Pete's Log: Home Assistant and DNS

Entry #1901, (Coding, Hacking, & CS stuff)
(posted when I was 42 years old.)

Last night we had a brief (maybe 30 second) power outage. It was pretty windy at the time. Most things came back up fine, except Home Assistant. While Home Assistant itself did come up, most of its integrations did not. It was past my bedtime, so when a reboot didn't fix it, I just went to bed.

The errors in the HA logs pointed at network errors, and I did have a couple other minor network issues that had me wondering if the power outage did something weird to my firewall. But the other issues were easily resolved (for example, I discovered my reverse proxy pi didn't have nginx configured to autostart — oops) so I had to dig deeper into the HA logs.

Within the supervisor logs, I found that all DNS queries were failing. Weird. DNS is working for everything else. HA is configured to use DHCP for all IP settings, including its DNS server (I do have it assigned a static entry in my DHCP server).

Hmmm. Off to DuckDuckGo I go. I found several recent complaints that HA is ignoring the local DNS server and instead directly using 1.1.1.1 for DNS. 1.1.1.1 is Cloudflare's public DNS service, and while I do trust it, it certainly doesn't seem kosher for HA to be ignoring my DHCP-provided DNS server.
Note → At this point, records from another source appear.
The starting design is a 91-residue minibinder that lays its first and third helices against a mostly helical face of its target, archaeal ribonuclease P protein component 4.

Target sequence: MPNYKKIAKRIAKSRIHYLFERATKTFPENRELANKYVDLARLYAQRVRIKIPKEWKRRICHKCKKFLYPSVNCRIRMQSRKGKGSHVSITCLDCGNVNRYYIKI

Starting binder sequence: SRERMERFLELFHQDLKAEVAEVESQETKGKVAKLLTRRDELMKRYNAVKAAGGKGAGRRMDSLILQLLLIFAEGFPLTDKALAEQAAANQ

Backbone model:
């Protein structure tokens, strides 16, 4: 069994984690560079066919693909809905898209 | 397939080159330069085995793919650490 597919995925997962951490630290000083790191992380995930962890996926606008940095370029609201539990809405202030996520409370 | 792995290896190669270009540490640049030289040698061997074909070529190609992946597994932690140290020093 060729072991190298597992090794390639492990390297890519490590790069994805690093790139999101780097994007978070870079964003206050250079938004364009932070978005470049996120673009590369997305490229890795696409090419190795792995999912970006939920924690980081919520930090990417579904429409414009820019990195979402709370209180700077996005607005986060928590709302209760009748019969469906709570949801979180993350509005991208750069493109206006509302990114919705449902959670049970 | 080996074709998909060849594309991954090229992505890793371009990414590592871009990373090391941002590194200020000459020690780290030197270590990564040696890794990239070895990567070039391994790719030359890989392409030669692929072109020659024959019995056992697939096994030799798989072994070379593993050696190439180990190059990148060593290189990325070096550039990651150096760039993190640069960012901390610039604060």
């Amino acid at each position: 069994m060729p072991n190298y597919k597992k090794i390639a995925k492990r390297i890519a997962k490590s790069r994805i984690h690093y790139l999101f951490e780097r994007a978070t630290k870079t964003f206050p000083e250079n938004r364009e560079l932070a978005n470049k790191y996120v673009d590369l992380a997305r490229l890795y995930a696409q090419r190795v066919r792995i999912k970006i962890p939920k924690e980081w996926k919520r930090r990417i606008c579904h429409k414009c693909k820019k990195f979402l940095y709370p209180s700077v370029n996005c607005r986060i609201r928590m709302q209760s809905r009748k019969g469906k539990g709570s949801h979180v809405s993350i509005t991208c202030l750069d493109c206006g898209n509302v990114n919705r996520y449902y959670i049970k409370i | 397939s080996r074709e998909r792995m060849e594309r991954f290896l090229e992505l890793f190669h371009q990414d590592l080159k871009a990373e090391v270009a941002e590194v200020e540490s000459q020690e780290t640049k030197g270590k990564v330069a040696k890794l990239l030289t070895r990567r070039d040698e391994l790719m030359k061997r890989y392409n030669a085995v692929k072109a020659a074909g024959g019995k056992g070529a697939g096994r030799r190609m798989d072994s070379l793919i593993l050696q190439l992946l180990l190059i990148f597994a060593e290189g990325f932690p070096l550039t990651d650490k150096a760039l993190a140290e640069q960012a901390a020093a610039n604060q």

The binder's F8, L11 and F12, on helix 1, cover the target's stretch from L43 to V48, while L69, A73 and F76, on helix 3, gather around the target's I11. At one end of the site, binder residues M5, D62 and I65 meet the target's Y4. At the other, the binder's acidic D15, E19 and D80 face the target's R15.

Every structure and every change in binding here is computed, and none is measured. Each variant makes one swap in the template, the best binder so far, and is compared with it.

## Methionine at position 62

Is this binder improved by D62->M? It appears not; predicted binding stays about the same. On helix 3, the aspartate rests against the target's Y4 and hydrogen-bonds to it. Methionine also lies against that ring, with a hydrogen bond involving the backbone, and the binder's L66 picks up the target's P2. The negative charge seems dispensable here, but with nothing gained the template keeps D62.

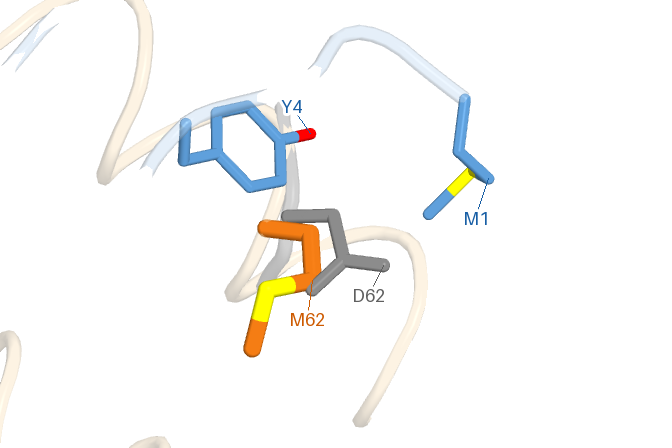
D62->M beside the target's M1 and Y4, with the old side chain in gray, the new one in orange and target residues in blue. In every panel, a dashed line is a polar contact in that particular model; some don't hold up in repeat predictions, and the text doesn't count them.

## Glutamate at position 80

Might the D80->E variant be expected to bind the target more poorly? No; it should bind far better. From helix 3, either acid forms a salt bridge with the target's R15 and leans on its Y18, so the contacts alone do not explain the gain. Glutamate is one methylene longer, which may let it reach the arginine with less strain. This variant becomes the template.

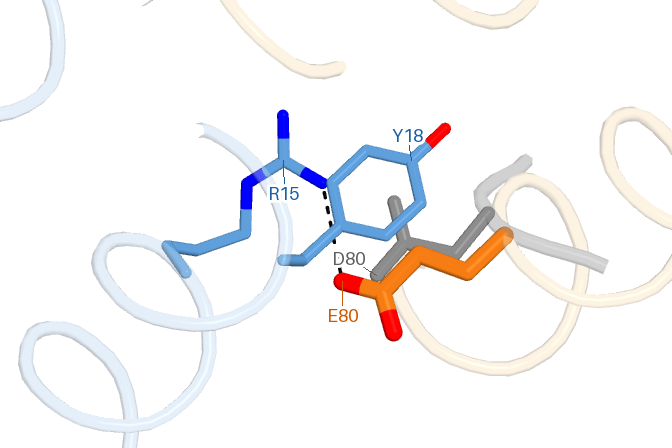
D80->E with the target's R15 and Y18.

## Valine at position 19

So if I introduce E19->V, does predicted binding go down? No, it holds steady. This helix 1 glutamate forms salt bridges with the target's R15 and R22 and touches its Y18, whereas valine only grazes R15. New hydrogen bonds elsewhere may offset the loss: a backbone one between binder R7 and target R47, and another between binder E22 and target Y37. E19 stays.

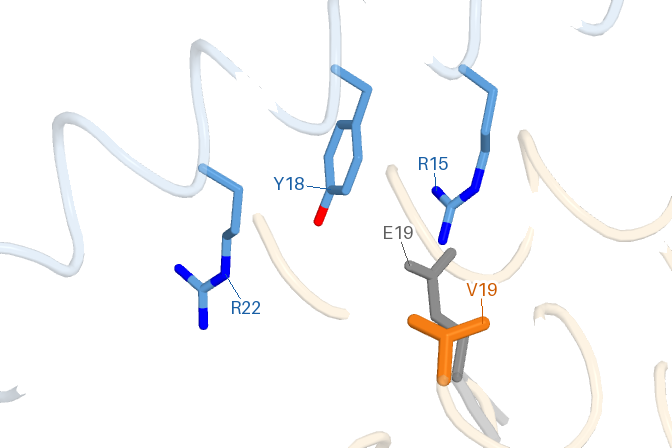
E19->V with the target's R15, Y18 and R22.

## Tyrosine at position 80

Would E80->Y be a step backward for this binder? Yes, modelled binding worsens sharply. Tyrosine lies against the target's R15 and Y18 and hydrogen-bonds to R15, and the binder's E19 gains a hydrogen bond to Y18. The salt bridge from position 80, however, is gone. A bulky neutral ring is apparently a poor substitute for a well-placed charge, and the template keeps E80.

In any event, the issues linked above only complain that this is an issue for resolving LAN hostnames. But in my case, the subnet that HA is on is pretty restricted in how it is allowed to talk to the internet, and outbound DNS is not one of the ports I've opened. So for my case, all DNS resolution on HA is failing.

At least pfsense gives me a quick and easy solution: clone the firewall rule that redirects external NTP requests and create a rule to redirect external DNS requests to the pfsense. Reboot HA. Problem solved.

Well, not really. Symptoms solved. I am displeased that HA is overriding my DNS configuration and confused that it only started doing so after a power outage. I'll see if I have the time and energy to dig deeper anytime soon.

And one other thing: my Z-Wave network wouldn't come up either, and that should have no dependency on DNS. Yet once DNS was working, Z-Wave came up fine too. Odd. Since I'm still on the old deprecated HA Z-Wave integration and hope to migrate to Z-Wave JS soonish, this one doesn't feel worth digging into any further.